高益没说话,站起来走出茶棚,陈江流连忙掏出铜钱放在桌子上,一路跟着他。
高益拐进一条窄巷里,等陈江流跟进来以后,他转身一把掐住他的脖子,将他提了起来:“陈江流,你好大的胆子!你别忘了自己来此处是什么目的,你是不是找死!”
他的力气很大,陈江流于他而言不过就是个孩童,一下子被他提了起来。
陈江流手中的菜篮子瞬间掉落在地,双手抓着高益的手腕,腿不停地踢蹬,脸涨得通红。
他想过不跟都城联系的后果,回去以后,这些人肯定不会放过他。但他没想到,这些人居然也一路跟来,这么快就要下手了。

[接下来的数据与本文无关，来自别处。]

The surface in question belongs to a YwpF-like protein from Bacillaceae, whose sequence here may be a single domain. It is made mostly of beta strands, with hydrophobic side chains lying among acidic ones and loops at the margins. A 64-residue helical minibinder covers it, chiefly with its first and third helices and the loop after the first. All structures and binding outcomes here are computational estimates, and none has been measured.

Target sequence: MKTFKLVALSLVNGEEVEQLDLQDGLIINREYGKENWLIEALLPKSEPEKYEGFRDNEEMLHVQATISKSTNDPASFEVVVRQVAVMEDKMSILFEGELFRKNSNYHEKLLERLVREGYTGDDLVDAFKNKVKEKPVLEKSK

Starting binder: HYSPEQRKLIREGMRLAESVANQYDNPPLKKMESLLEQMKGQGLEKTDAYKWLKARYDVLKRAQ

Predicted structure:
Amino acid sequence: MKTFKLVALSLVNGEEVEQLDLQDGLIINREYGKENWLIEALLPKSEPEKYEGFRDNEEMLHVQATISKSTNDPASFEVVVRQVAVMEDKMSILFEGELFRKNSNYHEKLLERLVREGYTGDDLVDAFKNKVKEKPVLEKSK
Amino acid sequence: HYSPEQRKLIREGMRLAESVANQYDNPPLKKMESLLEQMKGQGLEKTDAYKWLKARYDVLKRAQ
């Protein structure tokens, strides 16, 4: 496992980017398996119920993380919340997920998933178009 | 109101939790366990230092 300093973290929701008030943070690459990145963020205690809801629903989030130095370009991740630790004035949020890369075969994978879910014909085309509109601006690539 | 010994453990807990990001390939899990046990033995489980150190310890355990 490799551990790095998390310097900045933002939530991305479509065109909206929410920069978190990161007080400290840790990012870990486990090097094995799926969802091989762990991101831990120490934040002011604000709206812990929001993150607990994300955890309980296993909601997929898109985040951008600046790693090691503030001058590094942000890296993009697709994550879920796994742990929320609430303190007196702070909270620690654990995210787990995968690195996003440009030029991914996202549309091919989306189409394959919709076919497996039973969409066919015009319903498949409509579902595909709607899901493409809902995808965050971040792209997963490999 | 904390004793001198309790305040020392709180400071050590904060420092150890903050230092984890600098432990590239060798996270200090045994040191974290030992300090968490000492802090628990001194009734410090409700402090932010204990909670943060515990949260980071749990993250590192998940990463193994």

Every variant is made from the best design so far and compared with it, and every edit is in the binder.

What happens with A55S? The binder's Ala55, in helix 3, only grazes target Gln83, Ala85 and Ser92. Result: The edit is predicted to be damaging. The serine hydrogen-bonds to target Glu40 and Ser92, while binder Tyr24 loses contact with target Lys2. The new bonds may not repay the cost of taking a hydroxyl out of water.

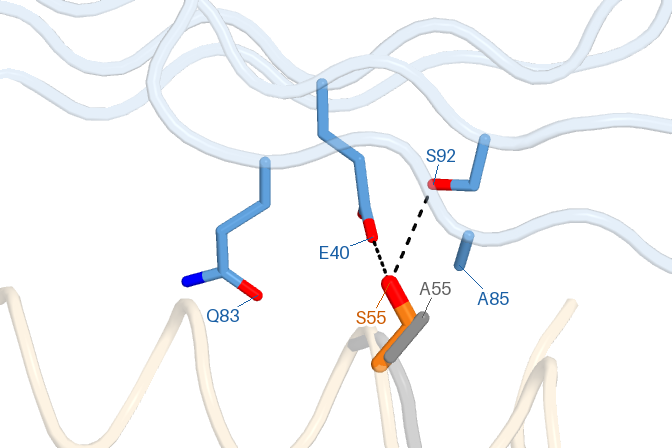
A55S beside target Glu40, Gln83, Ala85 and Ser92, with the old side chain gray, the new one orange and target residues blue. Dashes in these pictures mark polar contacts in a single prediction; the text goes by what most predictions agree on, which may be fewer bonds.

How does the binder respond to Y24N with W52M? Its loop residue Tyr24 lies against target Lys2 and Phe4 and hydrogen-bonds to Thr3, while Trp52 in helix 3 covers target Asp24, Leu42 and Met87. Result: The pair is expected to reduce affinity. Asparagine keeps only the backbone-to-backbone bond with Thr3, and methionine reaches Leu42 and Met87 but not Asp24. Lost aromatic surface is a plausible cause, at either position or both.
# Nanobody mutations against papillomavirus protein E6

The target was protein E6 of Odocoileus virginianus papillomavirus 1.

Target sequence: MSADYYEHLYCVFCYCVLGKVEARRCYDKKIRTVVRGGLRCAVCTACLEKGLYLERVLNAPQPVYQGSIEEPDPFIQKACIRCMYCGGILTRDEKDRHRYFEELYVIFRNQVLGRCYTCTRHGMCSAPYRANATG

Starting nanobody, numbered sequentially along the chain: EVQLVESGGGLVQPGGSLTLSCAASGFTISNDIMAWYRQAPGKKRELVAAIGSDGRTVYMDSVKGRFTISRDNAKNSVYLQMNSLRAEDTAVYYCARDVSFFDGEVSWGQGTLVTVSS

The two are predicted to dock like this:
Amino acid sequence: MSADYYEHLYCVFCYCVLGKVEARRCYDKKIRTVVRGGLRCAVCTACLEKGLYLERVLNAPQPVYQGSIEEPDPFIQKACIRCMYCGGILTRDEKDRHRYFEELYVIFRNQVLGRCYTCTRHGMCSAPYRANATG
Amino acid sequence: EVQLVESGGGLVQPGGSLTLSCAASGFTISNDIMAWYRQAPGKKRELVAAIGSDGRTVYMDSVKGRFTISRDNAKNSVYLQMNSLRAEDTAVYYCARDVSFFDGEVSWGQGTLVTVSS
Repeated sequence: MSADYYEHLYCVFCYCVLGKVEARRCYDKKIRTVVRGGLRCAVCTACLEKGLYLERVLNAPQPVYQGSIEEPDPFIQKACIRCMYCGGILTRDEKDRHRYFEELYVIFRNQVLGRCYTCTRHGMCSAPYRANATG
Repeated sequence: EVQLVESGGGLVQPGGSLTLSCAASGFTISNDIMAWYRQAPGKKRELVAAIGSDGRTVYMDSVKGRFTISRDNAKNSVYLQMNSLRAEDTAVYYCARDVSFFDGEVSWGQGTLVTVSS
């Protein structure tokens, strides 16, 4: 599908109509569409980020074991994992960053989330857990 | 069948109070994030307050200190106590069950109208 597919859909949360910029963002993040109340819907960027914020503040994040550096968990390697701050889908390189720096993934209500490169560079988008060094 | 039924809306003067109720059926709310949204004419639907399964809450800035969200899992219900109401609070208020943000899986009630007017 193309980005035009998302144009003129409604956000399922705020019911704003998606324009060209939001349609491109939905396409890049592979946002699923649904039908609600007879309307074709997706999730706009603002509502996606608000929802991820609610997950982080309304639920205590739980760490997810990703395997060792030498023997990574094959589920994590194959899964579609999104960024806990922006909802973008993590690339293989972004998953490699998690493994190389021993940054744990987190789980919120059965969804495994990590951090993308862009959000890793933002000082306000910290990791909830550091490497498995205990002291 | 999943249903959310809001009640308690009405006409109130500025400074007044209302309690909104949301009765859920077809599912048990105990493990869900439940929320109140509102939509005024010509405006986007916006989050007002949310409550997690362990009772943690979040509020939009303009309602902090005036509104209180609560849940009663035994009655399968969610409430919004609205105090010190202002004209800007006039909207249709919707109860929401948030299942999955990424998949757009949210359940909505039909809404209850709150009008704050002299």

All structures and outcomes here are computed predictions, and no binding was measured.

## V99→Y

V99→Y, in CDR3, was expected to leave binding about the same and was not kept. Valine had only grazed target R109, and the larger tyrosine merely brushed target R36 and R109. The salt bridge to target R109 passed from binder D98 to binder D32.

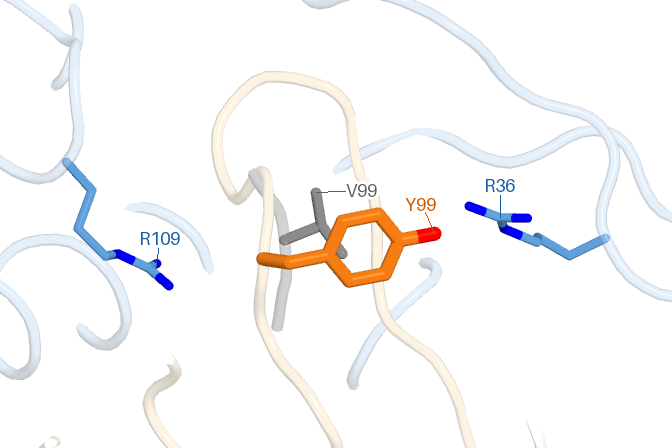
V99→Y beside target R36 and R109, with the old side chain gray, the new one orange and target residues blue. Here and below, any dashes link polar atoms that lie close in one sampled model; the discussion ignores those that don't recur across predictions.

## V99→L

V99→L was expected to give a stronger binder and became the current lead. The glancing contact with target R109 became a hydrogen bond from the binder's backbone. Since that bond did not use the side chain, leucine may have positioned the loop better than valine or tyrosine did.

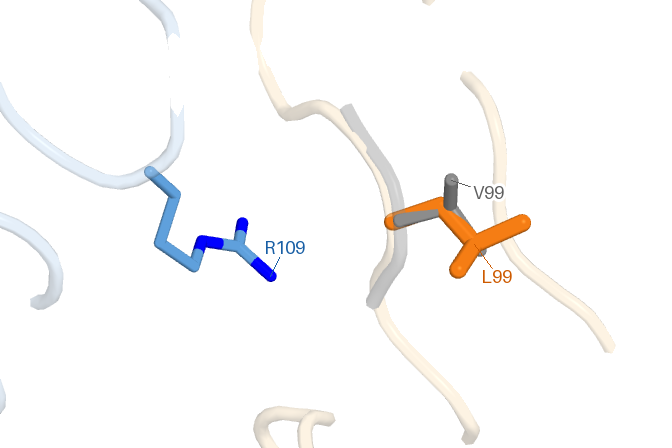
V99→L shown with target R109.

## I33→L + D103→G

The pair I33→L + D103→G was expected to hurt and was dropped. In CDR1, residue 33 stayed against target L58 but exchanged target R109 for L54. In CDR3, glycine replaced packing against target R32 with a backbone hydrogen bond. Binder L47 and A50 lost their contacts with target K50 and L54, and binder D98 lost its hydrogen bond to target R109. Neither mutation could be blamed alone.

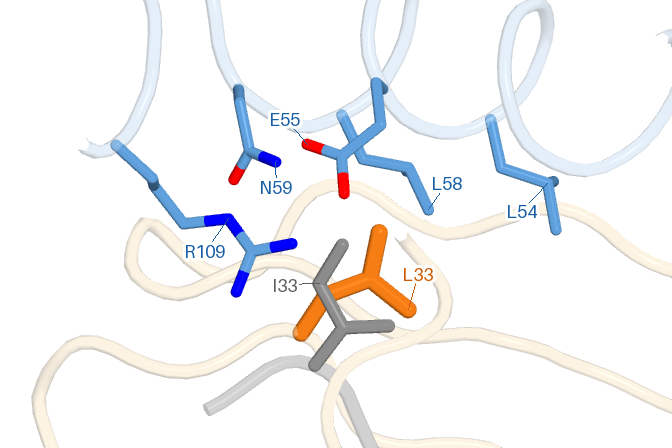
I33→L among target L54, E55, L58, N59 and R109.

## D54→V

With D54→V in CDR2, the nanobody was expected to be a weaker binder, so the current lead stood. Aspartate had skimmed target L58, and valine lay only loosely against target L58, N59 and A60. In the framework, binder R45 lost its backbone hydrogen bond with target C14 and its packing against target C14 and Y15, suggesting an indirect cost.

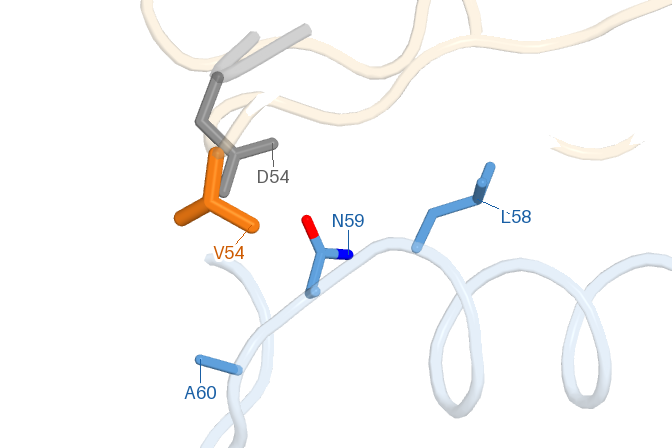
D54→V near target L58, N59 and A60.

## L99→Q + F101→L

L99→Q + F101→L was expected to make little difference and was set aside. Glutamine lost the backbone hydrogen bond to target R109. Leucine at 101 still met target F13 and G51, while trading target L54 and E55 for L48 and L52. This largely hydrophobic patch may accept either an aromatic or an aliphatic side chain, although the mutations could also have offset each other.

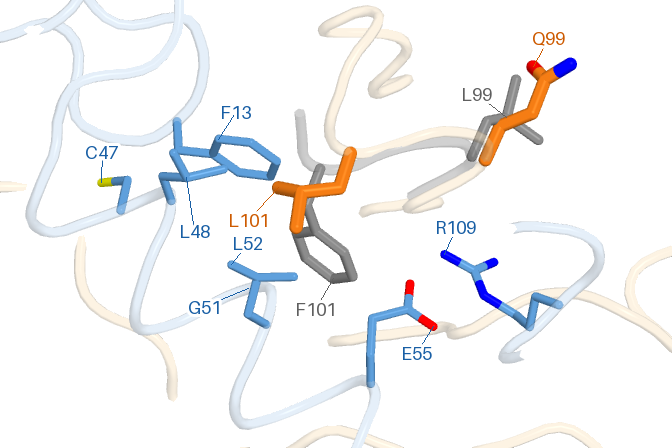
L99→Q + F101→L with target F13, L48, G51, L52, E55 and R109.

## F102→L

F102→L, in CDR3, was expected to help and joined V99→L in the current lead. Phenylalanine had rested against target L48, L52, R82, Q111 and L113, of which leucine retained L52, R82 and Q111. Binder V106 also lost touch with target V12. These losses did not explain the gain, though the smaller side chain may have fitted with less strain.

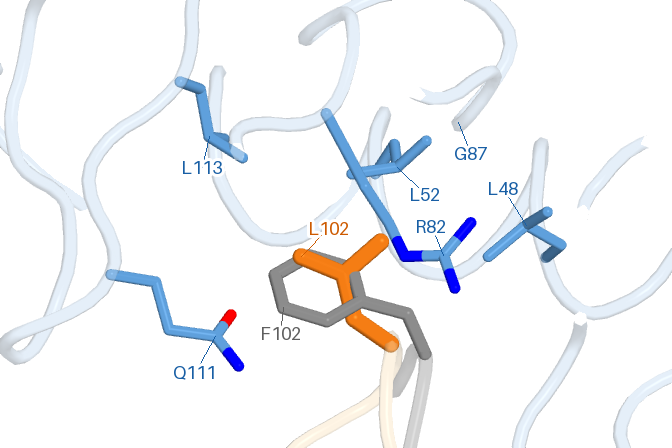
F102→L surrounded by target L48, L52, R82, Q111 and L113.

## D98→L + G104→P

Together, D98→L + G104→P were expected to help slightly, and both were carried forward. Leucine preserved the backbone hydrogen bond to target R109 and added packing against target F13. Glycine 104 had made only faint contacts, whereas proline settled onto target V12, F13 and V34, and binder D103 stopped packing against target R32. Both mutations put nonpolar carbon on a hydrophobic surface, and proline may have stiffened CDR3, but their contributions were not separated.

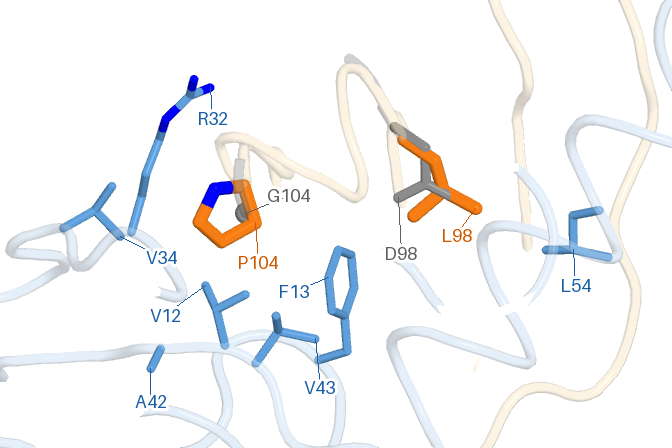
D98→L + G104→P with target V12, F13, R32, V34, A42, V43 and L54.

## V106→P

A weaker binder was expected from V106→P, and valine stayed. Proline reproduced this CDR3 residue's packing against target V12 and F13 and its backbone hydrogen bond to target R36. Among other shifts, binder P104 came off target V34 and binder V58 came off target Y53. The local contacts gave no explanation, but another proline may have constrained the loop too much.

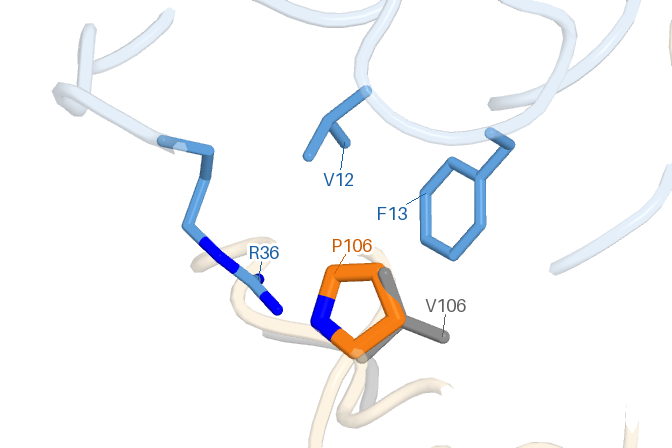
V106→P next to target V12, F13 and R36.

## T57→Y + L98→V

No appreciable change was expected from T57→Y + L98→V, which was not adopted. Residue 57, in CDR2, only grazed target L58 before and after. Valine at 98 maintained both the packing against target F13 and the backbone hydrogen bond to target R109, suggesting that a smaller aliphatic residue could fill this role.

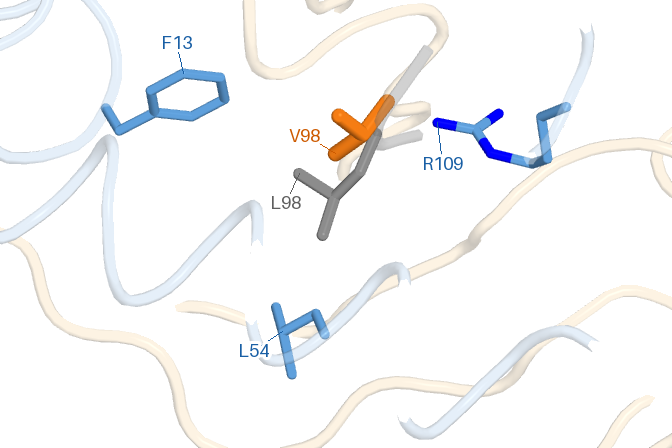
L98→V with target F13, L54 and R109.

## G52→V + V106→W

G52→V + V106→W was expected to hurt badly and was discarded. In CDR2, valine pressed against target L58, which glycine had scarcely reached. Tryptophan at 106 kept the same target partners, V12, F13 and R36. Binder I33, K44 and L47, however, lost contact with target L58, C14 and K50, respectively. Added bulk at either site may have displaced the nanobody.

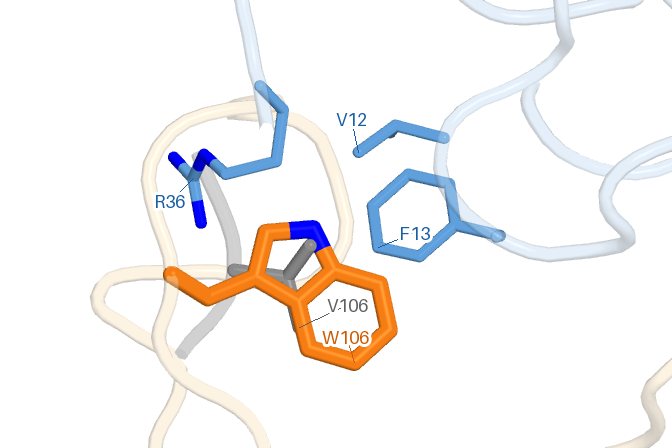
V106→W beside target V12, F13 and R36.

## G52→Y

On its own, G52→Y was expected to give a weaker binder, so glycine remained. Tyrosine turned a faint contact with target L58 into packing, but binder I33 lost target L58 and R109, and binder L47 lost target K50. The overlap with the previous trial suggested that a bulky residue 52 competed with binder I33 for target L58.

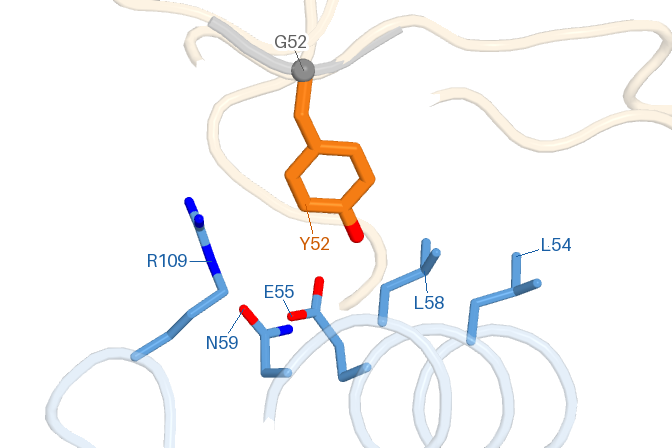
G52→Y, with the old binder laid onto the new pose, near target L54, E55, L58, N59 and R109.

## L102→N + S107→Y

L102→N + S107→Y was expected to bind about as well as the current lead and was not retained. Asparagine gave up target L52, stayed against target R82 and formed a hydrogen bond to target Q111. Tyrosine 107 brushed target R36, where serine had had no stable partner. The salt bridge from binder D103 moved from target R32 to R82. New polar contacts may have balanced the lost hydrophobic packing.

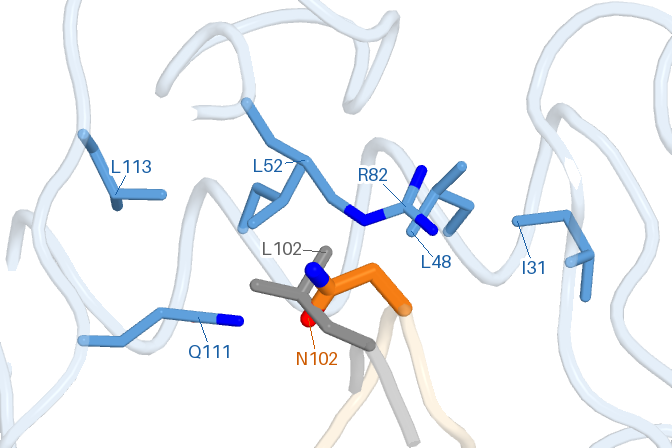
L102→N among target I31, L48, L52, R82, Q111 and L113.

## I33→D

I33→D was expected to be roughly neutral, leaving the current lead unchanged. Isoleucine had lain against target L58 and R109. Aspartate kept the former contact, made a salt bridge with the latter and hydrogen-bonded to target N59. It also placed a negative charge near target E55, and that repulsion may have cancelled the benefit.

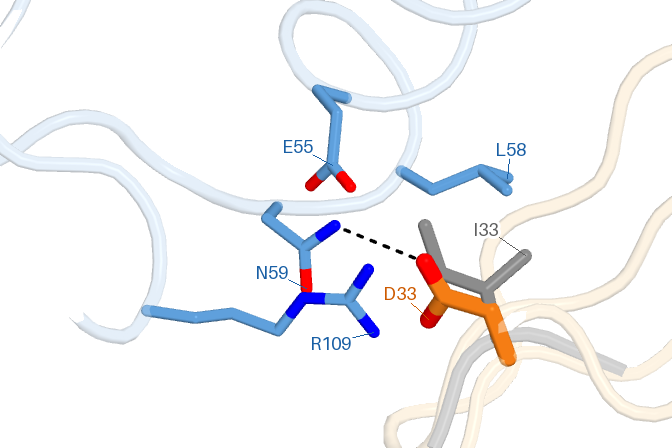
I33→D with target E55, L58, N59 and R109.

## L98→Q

就在陈江流以为高益要活活掐死他的时候,高益松了手。他无力地滑坐在地上,不停地咳嗽。脖颈几乎要被掐断的恐惧还盘桓在心头,高益丢了一包东西在他脚边:“今日不过是小小教训,暂且放过你。你设法将这包药放入驿站侍卫们的饮食里,别的就不用管了。”
陈江流抬头看他,神情恍惚:“你想做什么?”
“问那么多干什么?照做就是了!”高益俯下身子,捏着陈江流的下巴,阴恻恻地说道,“你最好搞清楚自己的身份,你就是个细作。若是被顾行简他们知道你的身份,你只有死路一条。所以乖乖听我的话,殿下还能保你一命。”
陈江流垂着头,手护着脖颈处,没有说话。
“事情办妥之后,搬一盆花在驿站门口,我们便知道了。”高益看了他一眼,大步走出去了。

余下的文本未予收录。